Между тем еще более пожилой адресат письма, многолетний начальник Тайной полиции, видно, все чаще жалуется на свои хворости, а из утешений его супруги мы вдруг узнаем о режиме и образе жизни человека, отвечающего за внутреннюю безопасность страны:
«Мне не нравится, что тебе всякий раз делают клистир. Это средство не натуральное, и я слыхала, что кто часто употребляет его, недолговечен, а ведь тебе надо жить 10 тысяч лет. Берс[176]говорил Николиньке, что у тебя делается боль в животе от сидячей жизни. В этом я отнюдь не согласная. Какая же сидячая жизнь, когда ты всякой день съездишь к графу с Захарьевской к Красному мосту — раз, а иногда и два раза в день; почти всякий вечер бываешь где-нибудь и проводишь время в разговорах, смеешься; следовательно, твоя кровь имеет должное обращение. Выезжать еще больше нельзя; в твои лета оно было бы утомительно. Летом ты через день бываешь в Стрельне… а в городе очень часто ходишь пешком в канцелярию».
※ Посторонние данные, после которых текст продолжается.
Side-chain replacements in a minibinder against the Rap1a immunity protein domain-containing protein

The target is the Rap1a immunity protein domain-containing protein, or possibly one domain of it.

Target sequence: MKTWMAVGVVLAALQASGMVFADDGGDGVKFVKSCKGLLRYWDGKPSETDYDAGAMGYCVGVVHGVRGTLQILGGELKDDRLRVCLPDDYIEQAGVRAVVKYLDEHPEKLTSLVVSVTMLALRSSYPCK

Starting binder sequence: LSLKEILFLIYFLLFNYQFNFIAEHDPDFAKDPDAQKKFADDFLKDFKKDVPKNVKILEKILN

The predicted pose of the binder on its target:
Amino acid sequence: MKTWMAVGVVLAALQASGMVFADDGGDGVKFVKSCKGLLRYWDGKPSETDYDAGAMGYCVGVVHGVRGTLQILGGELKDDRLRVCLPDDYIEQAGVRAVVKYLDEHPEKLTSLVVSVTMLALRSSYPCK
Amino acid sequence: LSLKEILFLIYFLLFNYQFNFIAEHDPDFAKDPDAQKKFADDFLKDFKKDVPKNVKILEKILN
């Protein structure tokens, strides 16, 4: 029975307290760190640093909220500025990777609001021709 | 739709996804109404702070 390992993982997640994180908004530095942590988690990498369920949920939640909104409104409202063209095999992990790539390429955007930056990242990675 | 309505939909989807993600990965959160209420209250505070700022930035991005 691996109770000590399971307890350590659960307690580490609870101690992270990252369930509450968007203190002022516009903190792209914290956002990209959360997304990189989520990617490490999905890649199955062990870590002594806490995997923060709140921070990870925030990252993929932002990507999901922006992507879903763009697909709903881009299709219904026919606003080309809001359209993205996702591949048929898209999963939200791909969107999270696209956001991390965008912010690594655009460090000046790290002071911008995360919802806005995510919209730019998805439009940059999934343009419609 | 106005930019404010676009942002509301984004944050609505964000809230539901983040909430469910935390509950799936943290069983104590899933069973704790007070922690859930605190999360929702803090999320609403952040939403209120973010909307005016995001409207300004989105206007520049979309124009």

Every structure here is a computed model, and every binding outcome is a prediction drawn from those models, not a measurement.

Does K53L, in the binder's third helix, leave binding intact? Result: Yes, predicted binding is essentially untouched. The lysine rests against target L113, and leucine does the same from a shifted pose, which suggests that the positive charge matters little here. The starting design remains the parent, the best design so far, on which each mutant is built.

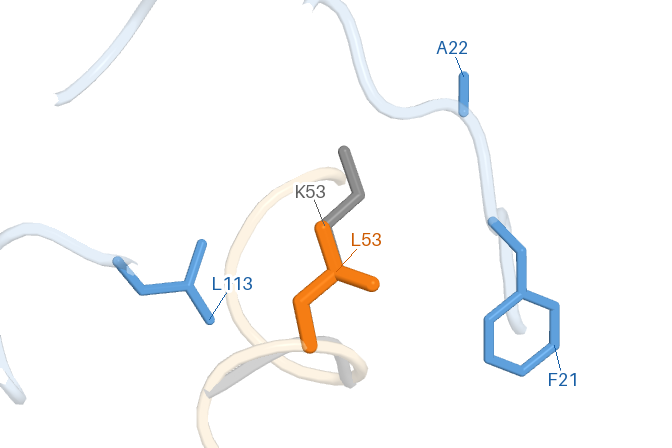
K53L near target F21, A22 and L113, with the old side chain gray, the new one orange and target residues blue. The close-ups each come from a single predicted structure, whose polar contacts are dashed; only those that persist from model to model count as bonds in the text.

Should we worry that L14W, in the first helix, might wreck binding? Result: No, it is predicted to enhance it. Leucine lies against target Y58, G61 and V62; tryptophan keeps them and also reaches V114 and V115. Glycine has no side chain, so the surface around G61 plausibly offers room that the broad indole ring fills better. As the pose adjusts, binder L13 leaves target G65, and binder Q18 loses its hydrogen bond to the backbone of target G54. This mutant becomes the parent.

Супруги не видятся по нескольку лет: генерала не пускает служба, помещицу — нездоровье и хозяйство. За Дубельтом присматривает родственница, и жена не очень довольна:
«Мне обидно, будто ты без сестры не можешь обойтись три недели, когда без меня обходишься пять лет… А то ведь я так серьезно приревную, — знаешь, по старинному, когда я ревновала тебя в старые годы, — даром, что мне теперь за 50 лет».